Moments after he was born, little Hamza Haque, son of Sharmin Khan and Manuel Haque, began turning blue and the staff at Saint Peter’s University Hospital realized that the newborn’s blood oxygen was below the safe threshold of 90 %. Hamza was quickly hooked up to oxygen to stabilize his levels, but these plummeted whenever the oxygen was removed. Further examination revealed that he was suffering from a congenital diaphragmatic hernia (CDH); at only 3 days old, he underwent a very specialized operation to correct the problem.
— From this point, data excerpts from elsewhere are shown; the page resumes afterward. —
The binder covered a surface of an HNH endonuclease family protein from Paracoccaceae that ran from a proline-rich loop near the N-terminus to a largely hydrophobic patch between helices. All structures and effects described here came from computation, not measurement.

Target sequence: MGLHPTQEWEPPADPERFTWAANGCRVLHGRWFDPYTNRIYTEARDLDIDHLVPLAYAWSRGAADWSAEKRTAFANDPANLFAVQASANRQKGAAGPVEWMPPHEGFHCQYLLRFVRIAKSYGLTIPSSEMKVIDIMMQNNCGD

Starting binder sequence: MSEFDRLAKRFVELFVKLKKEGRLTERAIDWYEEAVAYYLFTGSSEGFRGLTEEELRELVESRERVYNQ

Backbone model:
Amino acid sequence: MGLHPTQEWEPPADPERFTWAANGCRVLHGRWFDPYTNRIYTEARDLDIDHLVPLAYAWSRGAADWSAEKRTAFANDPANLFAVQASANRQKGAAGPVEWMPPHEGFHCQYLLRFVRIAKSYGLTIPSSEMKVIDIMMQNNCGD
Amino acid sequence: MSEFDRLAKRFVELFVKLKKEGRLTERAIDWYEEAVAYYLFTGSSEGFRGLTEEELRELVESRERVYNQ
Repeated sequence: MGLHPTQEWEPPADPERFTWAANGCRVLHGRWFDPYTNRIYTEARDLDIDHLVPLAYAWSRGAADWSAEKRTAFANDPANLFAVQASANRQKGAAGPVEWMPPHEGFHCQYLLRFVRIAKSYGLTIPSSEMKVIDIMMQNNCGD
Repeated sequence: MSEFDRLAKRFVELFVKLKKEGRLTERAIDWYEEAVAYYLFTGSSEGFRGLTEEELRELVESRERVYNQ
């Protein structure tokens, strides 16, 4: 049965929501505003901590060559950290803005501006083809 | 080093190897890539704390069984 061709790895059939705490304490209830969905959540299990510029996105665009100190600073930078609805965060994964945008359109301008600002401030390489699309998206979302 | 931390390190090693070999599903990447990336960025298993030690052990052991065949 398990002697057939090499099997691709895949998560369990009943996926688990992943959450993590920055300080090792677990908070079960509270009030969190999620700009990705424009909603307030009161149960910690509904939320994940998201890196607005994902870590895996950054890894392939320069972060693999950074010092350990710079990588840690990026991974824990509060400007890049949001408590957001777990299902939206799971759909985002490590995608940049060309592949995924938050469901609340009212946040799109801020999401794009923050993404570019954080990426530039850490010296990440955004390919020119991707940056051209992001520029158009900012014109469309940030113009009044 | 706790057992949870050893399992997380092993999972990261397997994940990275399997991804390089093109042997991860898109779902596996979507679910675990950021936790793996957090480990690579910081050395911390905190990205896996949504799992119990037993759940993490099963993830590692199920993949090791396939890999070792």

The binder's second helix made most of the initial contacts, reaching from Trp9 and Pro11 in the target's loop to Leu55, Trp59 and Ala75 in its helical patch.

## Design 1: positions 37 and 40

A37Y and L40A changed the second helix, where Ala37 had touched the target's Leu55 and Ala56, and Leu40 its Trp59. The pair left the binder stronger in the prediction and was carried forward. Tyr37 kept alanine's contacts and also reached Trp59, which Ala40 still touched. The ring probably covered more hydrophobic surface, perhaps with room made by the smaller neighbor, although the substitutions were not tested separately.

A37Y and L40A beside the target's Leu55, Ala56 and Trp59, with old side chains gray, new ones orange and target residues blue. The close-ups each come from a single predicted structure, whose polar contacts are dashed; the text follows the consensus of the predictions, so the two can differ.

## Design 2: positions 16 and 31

CDH occurs when the diaphragm fails to close during prenatal development, allowing contents of the abdomen (stomach, intestines and/or liver) to move into the chest cavity. The condition can lead to severe respiratory problems in addition to impeding the development of the lungs and therefore requires surgery days or weeks after birth. CDH affects about 1 in every 4,000 babies and can be caught during routine prenatal ultrasounds, but at times may also be undetected until after birth.
Dr. Lindsey Grier Arthur III, chair of the Department of Surgery at Saint Peter’s University Hospital and surgeon-in-chief at The Children’s Hospital at Saint Peter’s University Hospital, was able to perform Hamza’s life-saving surgery thoracoscopicly, a minimally invasive procedure using three, 5-millimeter incisions vs. the traditional procedure which involves opening the abdominal cavity via a large incision. The benefits of thoracoscopic surgery include faster recovery, less pain and scarring, and improved patient outcomes. This is especially important for pediatric patients so they can resume their active lives as soon as possible.